No birds flew. Instead, they hunkered down on the spongy mud patches in the water, heads tucked under their feathers. Water frothed along the shoreline. Fallen and broken branches blocked areas of the road. One tree was uprooted. No one drove by, not a person was outside. It felt eerie. We learned later in the day that the wind swept a car off a cliff in Galway.
FINDING OUR WAY
Chloe and I argued in the morning, the grumpiness blowing back and forth between us much like the winds outside. I think this is happening somewhat because we are adjusting to the upended of our lives, whether good or bad, it is disruptive. We need to figure out how to pace our days, to align our bearings now totally out of whack. We are probably pushing ourselves too much, a habit carrying over from Vancouver. One thing we are both aware of, though, is we can’t continue fighting. This is too much of a pressure cooker situation…just the two of us in isolation. We need to get along. We talked through our feelings and solutions this morning.
A GUSTING LOOP
Later in the day when we ventured the loop, the wind had calmed, but it still gusted. No one else was walking, or even tending their farms. I wondered if the locals knew better than to go out in the high winds. Even the cows were lying down.
VINYASA
We drove to Skibbereen for an 8:30pm Vinyasa class. The instructor, Fiona, who we think is English, arrived a bit late so we waited with the other students on the sidewalk outside the building. They turned a skeptical eye our way. We’ve learned we are called the “the blow ins” like everyone else who isn’t from around here, and by around here, I mean from Union Hall or Skibbereen.
I thought I’d break the ice by asking a question of someone, usually a good conversation starter, but was quickly rebuffed. Chloe and I slid over to one side of the locked gate while everyone else, 10 people or more, stood on the other side.
When Fiona arrived, she rushed toward the gate, unlocked it, greeted people nervously, and explaining that she got stuck in traffic. She told Chloe and I to grab yoga mats, which we did, and then went with her in silence up three flights of concrete stairs to the studio.

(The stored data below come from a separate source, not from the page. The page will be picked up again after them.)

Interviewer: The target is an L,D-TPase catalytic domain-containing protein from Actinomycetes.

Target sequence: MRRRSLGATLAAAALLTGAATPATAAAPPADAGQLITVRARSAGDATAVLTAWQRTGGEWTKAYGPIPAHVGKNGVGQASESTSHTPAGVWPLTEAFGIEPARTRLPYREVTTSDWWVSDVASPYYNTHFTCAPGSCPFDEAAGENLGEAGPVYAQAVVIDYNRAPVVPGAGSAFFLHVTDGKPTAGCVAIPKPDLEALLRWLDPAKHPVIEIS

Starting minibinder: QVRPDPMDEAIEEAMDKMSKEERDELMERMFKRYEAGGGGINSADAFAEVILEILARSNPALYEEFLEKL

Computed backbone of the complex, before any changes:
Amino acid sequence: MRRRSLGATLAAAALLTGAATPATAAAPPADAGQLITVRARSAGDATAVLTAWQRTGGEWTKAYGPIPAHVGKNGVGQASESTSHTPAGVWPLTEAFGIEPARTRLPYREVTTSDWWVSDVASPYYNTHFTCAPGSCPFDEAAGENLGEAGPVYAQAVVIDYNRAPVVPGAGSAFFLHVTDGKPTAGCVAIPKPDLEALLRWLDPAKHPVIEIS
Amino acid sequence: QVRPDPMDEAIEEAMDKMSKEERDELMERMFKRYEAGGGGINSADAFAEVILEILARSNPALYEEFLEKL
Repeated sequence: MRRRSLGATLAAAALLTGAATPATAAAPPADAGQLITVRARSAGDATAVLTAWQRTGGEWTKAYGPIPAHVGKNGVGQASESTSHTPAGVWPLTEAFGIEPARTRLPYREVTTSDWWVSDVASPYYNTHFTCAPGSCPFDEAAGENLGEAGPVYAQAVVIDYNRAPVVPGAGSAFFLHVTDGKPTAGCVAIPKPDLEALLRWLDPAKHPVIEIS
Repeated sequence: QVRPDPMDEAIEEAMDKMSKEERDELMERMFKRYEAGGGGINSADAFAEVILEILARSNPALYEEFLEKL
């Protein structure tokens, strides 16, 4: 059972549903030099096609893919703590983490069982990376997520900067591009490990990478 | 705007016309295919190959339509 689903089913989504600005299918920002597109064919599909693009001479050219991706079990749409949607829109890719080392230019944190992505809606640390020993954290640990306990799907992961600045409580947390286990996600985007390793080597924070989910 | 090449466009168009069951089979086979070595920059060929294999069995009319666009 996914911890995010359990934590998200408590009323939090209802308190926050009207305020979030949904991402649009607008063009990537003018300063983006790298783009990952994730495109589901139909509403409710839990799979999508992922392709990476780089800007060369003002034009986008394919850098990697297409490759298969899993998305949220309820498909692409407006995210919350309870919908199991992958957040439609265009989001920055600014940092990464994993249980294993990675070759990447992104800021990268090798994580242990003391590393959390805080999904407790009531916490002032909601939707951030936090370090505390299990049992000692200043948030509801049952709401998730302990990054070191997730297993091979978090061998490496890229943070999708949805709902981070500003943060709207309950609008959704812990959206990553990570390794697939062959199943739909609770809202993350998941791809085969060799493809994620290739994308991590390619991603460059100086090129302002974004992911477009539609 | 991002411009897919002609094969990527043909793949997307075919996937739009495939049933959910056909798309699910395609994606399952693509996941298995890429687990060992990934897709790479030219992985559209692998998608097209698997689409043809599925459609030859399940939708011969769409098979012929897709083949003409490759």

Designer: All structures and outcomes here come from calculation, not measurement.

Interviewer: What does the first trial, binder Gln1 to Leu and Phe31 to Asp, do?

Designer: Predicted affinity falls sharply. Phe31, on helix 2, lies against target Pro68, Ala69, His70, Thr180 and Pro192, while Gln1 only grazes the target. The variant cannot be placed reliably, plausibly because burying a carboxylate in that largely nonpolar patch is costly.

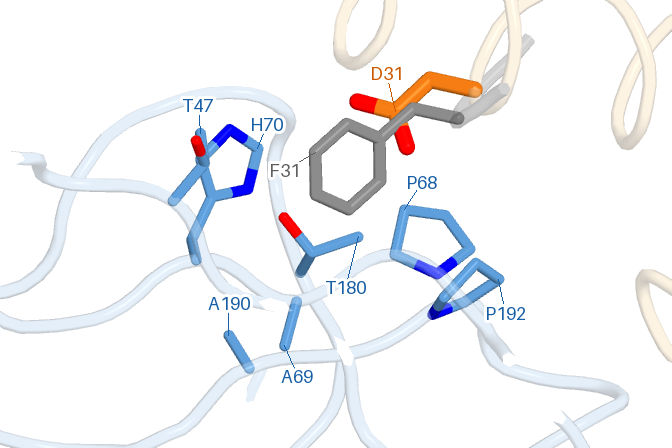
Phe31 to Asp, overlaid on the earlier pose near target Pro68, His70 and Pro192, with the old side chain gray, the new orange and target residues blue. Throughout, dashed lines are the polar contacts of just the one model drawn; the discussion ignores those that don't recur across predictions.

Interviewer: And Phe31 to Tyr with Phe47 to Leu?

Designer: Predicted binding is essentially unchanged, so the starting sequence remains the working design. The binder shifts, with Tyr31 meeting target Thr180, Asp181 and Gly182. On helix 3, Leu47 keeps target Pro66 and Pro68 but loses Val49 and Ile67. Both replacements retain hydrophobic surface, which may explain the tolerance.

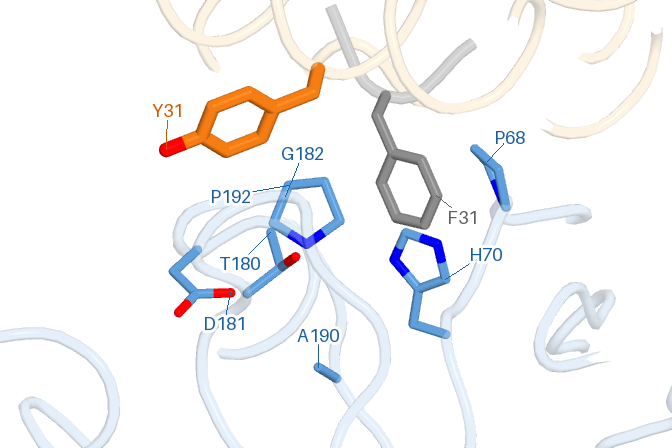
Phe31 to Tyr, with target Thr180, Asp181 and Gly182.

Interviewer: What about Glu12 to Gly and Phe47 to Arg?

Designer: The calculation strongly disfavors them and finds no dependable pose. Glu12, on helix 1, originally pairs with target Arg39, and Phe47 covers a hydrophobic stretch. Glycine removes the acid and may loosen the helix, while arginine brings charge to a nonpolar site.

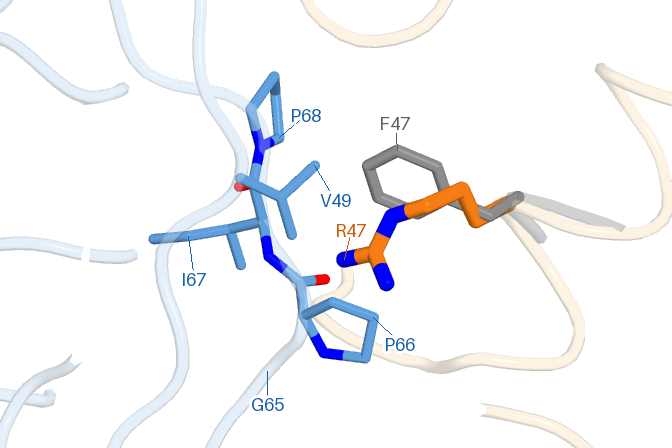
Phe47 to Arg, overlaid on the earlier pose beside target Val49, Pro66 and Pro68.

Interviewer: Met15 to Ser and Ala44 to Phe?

The studio is large, over 500 square feet, and on the top floor of an old stone building. Lying on my back, I could see the black mold breaking through the corners of white paint and the dust or insect webs discretely growing in corners. Low windows, like bay windows, looked over the street and when an occasional car passed, the light momentarily lit the room.
It was a strange class. Maybe because we aren’t familiar with Vinyasa. But also it was taught in silence, which is weird if you’re used to “new age” music in the background, and between poses, we moved, or jerked, rather than flowed. The room was chilly, too. I think we are spoiled from our cushy, Vancouver yoga experiences.
BLOW INS
This wasn’t the first time we felt like “blow ins”. As we drove home through a landscape without light and with almost no other cars on the road, we talked about it. We wondered what it would be like to grow up here, to know everyone, to have family near, to find and stick to a high school sweetheart, to know each curve in the hills, each wind in the road, each trail along the sea, to be one with a history and a place. How differently people are formed here than we are as city people, who are surrounded by many races and many histories. We may have a freedom to define ourselves, but we also may lack the security of knowing deeply who we are.
A running joke between us was to say, “Oh look, there’s Cormac.” Cormac is my only Irish friend in Vancouver. He’s medium build, blue eyes, square face, greying blondish hair. We see him everywhere, men who look the same as him at various ages — a young Cormac, a middle-aged Cormac, an elderly Cormac.